# [RECORDS FOR THIS TASK]
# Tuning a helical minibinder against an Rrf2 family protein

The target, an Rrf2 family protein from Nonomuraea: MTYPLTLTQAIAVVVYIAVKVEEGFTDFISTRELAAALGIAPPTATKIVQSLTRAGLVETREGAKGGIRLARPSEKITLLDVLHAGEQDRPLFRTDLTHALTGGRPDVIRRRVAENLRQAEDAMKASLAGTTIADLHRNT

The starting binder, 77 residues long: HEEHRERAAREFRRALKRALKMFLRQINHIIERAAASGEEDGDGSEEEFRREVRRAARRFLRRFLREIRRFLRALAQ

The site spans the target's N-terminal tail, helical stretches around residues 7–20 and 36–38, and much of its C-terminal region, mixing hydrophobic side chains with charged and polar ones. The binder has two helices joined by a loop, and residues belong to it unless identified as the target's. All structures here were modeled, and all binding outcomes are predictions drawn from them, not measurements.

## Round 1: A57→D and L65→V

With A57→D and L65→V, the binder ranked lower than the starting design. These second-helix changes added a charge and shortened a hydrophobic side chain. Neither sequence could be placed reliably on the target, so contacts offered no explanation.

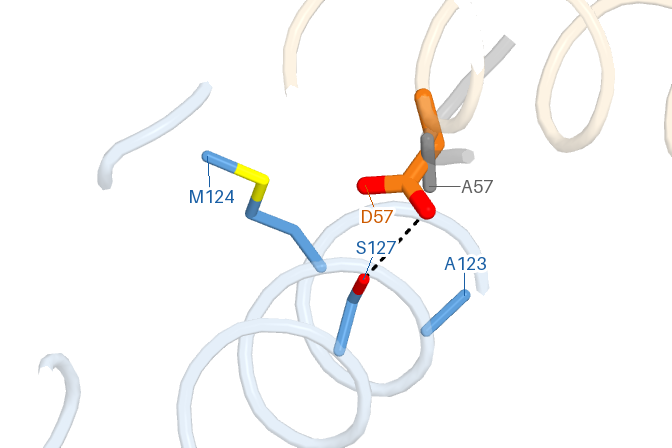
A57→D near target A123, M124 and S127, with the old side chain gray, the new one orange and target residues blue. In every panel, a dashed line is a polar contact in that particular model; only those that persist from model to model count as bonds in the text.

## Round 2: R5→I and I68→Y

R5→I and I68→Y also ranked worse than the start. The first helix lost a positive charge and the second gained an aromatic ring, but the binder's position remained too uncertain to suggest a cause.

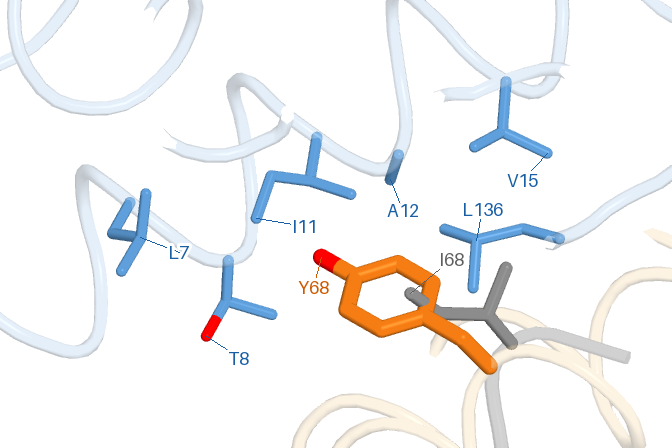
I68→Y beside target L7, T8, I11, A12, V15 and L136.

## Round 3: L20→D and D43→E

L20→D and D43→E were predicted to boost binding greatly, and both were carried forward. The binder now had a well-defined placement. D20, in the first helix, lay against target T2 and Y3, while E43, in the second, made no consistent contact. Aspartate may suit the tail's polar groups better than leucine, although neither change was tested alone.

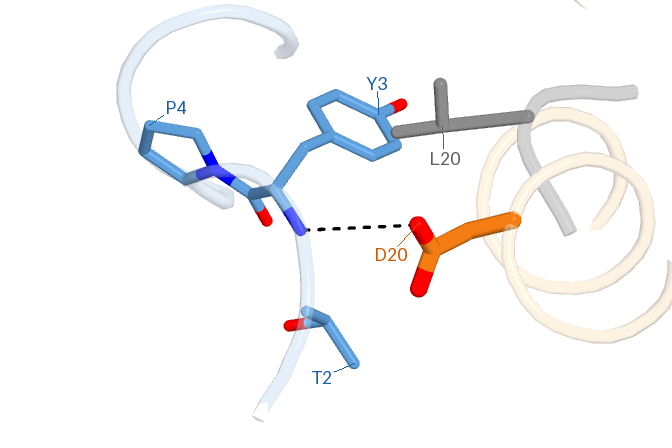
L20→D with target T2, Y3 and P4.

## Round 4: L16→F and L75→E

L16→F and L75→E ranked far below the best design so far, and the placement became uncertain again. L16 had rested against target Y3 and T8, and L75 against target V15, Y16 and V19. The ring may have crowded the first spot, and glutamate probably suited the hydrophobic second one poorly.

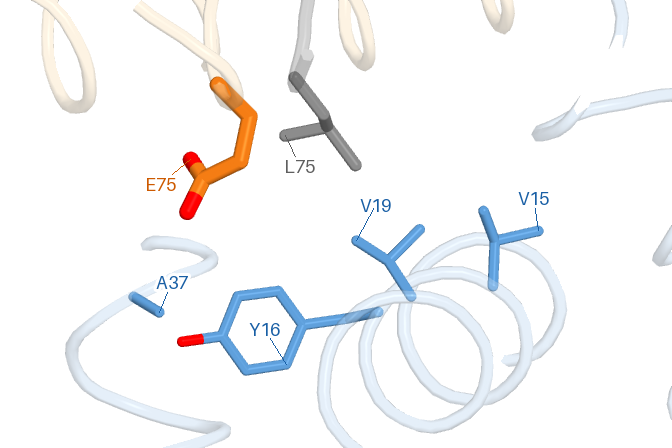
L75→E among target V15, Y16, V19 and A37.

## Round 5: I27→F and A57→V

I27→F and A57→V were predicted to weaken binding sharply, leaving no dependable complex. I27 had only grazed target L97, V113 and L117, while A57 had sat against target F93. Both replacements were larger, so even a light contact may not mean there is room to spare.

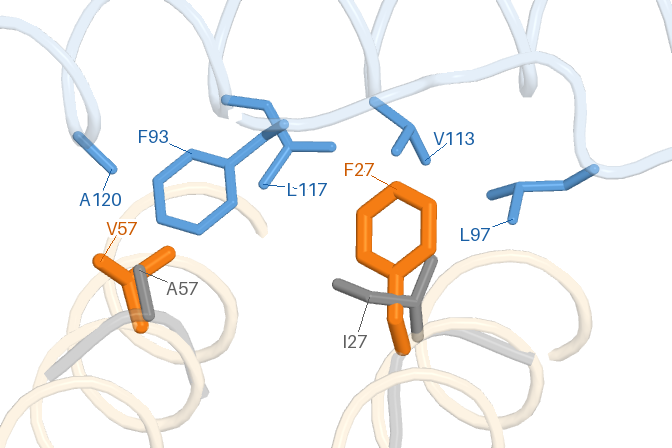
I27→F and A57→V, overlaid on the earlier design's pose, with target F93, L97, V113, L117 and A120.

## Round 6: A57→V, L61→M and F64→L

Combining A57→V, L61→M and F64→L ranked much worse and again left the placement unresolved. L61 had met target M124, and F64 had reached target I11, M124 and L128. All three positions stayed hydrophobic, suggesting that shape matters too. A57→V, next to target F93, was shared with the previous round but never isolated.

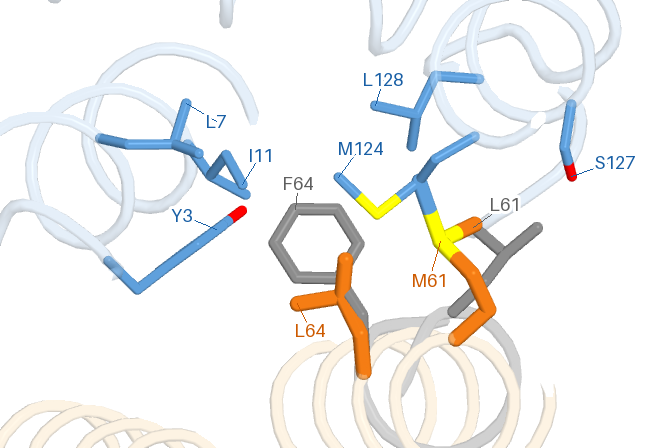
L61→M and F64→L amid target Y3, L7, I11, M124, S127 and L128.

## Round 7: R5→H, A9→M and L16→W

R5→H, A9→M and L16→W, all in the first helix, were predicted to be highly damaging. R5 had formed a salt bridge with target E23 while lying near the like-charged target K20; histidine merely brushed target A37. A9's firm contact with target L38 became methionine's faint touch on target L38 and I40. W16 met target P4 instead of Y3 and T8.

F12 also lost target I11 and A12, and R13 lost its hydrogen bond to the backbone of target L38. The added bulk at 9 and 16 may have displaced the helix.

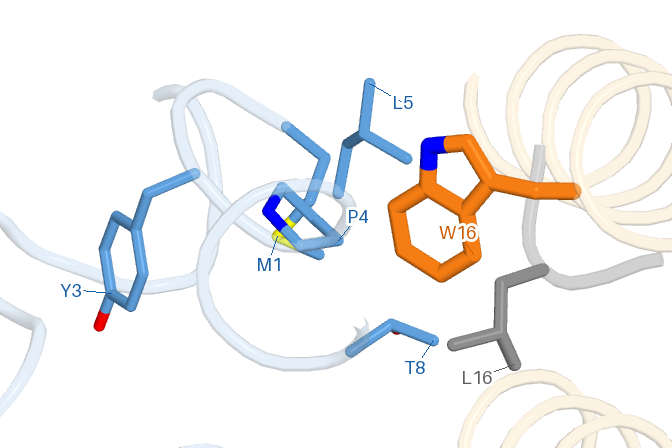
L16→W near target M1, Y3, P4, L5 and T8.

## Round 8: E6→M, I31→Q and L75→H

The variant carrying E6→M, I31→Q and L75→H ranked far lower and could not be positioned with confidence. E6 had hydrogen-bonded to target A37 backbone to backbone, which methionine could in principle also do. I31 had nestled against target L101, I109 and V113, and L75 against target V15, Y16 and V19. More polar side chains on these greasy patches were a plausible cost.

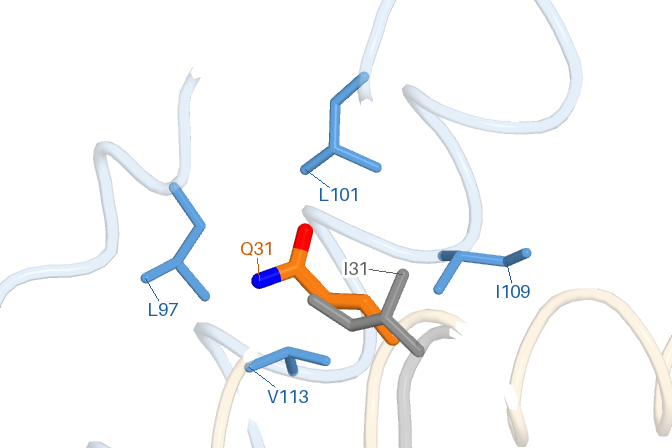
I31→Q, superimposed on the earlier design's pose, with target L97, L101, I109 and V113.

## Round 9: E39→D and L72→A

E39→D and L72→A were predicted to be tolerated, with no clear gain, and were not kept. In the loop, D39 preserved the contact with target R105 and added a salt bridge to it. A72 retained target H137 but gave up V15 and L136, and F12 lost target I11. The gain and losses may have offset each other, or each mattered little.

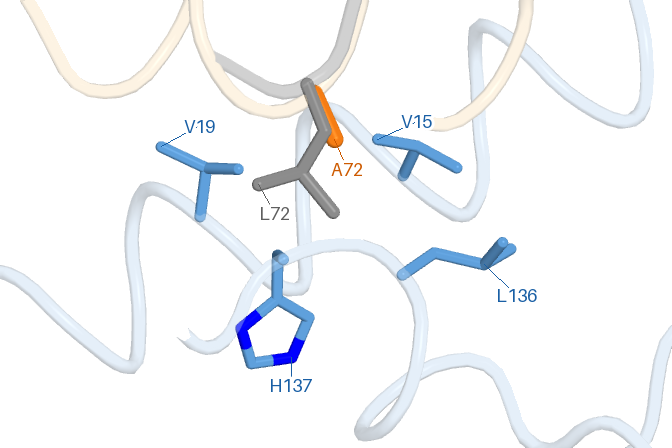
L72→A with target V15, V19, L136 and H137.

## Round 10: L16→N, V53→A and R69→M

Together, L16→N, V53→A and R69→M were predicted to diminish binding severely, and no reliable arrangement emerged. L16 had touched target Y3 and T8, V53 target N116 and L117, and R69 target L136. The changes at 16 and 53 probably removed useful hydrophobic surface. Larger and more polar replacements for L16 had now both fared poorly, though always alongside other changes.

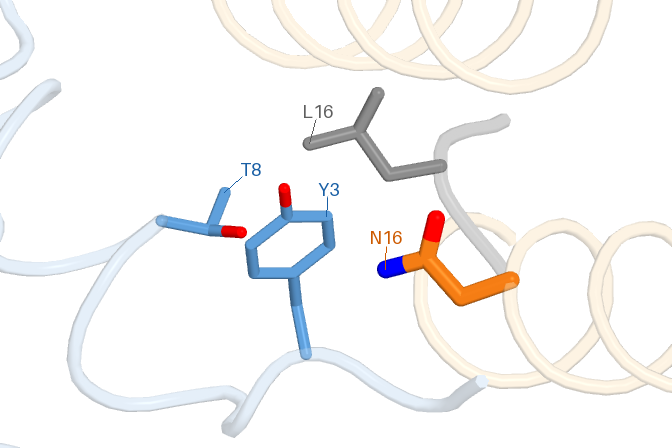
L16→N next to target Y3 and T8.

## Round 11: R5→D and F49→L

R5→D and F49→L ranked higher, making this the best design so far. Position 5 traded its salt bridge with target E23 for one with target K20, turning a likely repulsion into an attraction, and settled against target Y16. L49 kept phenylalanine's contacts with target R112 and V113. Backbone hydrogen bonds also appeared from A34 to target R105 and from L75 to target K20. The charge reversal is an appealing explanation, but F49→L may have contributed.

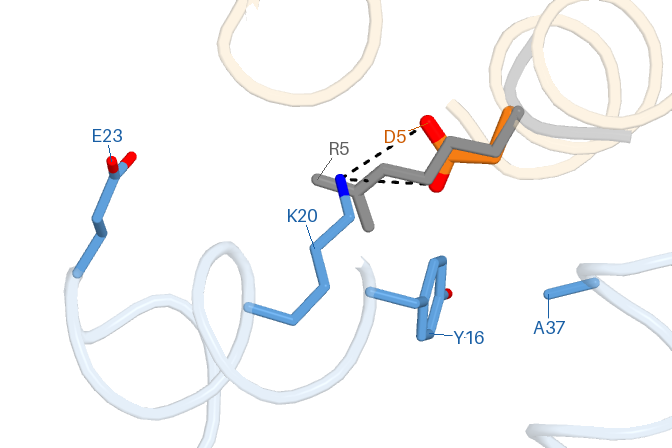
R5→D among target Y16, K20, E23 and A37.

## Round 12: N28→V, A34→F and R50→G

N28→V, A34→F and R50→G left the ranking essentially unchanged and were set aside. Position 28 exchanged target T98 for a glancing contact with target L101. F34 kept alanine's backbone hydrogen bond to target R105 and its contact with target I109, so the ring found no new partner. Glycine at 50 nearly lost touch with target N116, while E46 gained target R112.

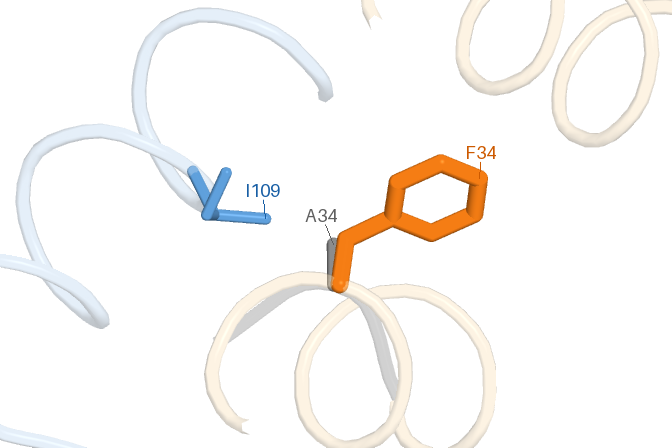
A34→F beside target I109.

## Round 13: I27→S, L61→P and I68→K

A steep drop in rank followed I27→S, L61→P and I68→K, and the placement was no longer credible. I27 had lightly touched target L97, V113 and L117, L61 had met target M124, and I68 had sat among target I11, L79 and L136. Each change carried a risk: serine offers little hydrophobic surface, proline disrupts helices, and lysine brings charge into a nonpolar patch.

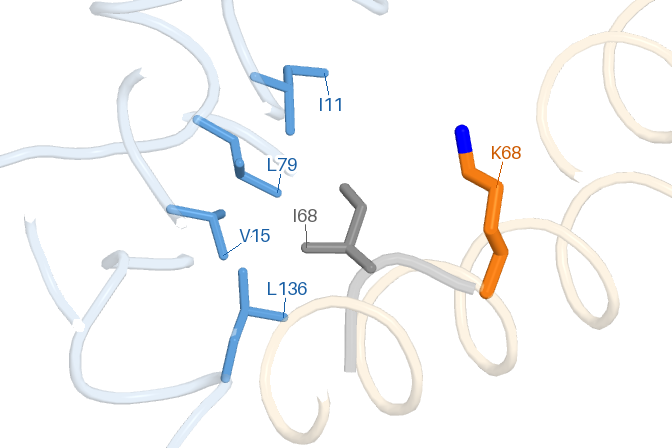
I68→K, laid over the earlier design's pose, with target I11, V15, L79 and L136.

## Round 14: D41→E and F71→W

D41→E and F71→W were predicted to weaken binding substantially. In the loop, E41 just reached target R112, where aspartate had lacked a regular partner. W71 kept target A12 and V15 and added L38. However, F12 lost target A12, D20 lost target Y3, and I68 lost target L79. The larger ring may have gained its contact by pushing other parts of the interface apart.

# [EXERCISE GOAL]
All that should be printed is the run of lines above from the one with "## Round 5: I27→F and A57→V" through the one with "## Round 7: R5→H, A9→M and L16→W", both included, exactly as given, with pictures left out.

# [SOLUTION]
## Round 5: I27→F and A57→V

I27→F and A57→V were predicted to weaken binding sharply, leaving no dependable complex. I27 had only grazed target L97, V113 and L117, while A57 had sat against target F93. Both replacements were larger, so even a light contact may not mean there is room to spare.

I27→F and A57→V, overlaid on the earlier design's pose, with target F93, L97, V113, L117 and A120.

## Round 6: A57→V, L61→M and F64→L

Combining A57→V, L61→M and F64→L ranked much worse and again left the placement unresolved. L61 had met target M124, and F64 had reached target I11, M124 and L128. All three positions stayed hydrophobic, suggesting that shape matters too. A57→V, next to target F93, was shared with the previous round but never isolated.

L61→M and F64→L amid target Y3, L7, I11, M124, S127 and L128.

## Round 7: R5→H, A9→M and L16→W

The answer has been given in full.